■ RECORDS SUPPLIED ■
=-=-=

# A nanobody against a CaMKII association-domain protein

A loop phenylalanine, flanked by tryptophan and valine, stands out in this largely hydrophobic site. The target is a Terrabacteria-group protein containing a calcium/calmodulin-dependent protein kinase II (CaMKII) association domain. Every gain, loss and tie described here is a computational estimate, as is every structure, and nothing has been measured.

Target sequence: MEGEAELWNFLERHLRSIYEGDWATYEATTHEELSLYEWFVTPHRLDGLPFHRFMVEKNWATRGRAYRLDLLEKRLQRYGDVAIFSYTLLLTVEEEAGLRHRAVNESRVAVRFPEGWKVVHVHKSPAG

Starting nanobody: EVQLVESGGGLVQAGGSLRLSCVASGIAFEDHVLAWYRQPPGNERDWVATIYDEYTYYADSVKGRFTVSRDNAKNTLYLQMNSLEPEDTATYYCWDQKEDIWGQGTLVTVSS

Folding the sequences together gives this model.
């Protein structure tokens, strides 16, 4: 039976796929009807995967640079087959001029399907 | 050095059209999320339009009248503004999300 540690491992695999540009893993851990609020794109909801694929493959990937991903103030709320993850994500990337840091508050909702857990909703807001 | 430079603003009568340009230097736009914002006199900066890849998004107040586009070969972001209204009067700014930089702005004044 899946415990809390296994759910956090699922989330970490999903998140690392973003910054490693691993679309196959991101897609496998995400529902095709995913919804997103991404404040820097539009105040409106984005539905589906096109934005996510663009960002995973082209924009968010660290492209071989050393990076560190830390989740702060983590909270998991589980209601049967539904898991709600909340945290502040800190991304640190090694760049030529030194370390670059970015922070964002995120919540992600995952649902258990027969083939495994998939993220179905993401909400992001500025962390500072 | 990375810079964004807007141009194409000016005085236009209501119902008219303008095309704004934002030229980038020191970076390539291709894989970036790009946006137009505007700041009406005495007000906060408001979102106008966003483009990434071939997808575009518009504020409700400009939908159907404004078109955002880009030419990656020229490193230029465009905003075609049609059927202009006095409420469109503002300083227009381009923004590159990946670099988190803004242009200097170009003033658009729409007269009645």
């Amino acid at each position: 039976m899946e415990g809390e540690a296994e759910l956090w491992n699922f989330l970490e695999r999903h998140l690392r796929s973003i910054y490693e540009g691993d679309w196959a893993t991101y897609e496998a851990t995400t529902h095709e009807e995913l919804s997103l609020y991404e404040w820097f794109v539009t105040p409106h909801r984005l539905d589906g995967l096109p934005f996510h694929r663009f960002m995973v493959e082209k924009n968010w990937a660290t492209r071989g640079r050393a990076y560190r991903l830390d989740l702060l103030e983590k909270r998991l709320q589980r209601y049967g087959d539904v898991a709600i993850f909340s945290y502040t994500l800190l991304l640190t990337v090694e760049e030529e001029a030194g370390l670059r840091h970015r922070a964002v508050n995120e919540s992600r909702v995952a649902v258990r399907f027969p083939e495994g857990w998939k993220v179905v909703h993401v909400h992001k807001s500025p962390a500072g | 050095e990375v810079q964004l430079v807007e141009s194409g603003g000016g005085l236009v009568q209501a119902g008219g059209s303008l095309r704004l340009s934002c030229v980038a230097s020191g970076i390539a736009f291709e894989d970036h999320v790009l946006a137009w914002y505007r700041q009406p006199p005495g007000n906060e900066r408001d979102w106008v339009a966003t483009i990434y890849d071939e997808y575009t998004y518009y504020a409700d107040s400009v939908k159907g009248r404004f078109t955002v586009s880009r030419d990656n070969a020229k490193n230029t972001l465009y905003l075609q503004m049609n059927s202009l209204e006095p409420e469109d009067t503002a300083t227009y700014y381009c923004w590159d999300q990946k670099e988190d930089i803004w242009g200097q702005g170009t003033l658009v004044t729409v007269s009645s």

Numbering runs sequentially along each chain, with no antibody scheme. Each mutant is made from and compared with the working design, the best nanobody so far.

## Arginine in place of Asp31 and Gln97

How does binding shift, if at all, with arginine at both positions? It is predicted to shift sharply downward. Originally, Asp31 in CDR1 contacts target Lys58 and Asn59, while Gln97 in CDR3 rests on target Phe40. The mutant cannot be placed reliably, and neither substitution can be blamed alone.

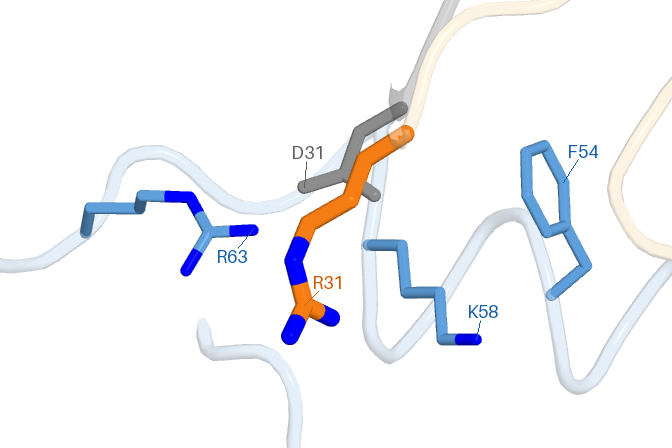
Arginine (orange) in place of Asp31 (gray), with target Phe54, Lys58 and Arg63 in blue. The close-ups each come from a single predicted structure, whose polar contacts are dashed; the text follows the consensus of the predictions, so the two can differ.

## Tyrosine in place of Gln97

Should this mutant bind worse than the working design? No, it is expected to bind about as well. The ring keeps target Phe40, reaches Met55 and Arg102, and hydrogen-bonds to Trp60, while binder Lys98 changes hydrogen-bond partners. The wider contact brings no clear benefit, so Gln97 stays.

=-=-=

■ WHAT TO WORK ON ■
Return, from the data above, each line in which the string "association" appears.

■ WRITTEN ANSWER ■
# A nanobody against a CaMKII association-domain protein
A loop phenylalanine, flanked by tryptophan and valine, stands out in this largely hydrophobic site. The target is a Terrabacteria-group protein containing a calcium/calmodulin-dependent protein kinase II (CaMKII) association domain. Every gain, loss and tie described here is a computational estimate, as is every structure, and nothing has been measured.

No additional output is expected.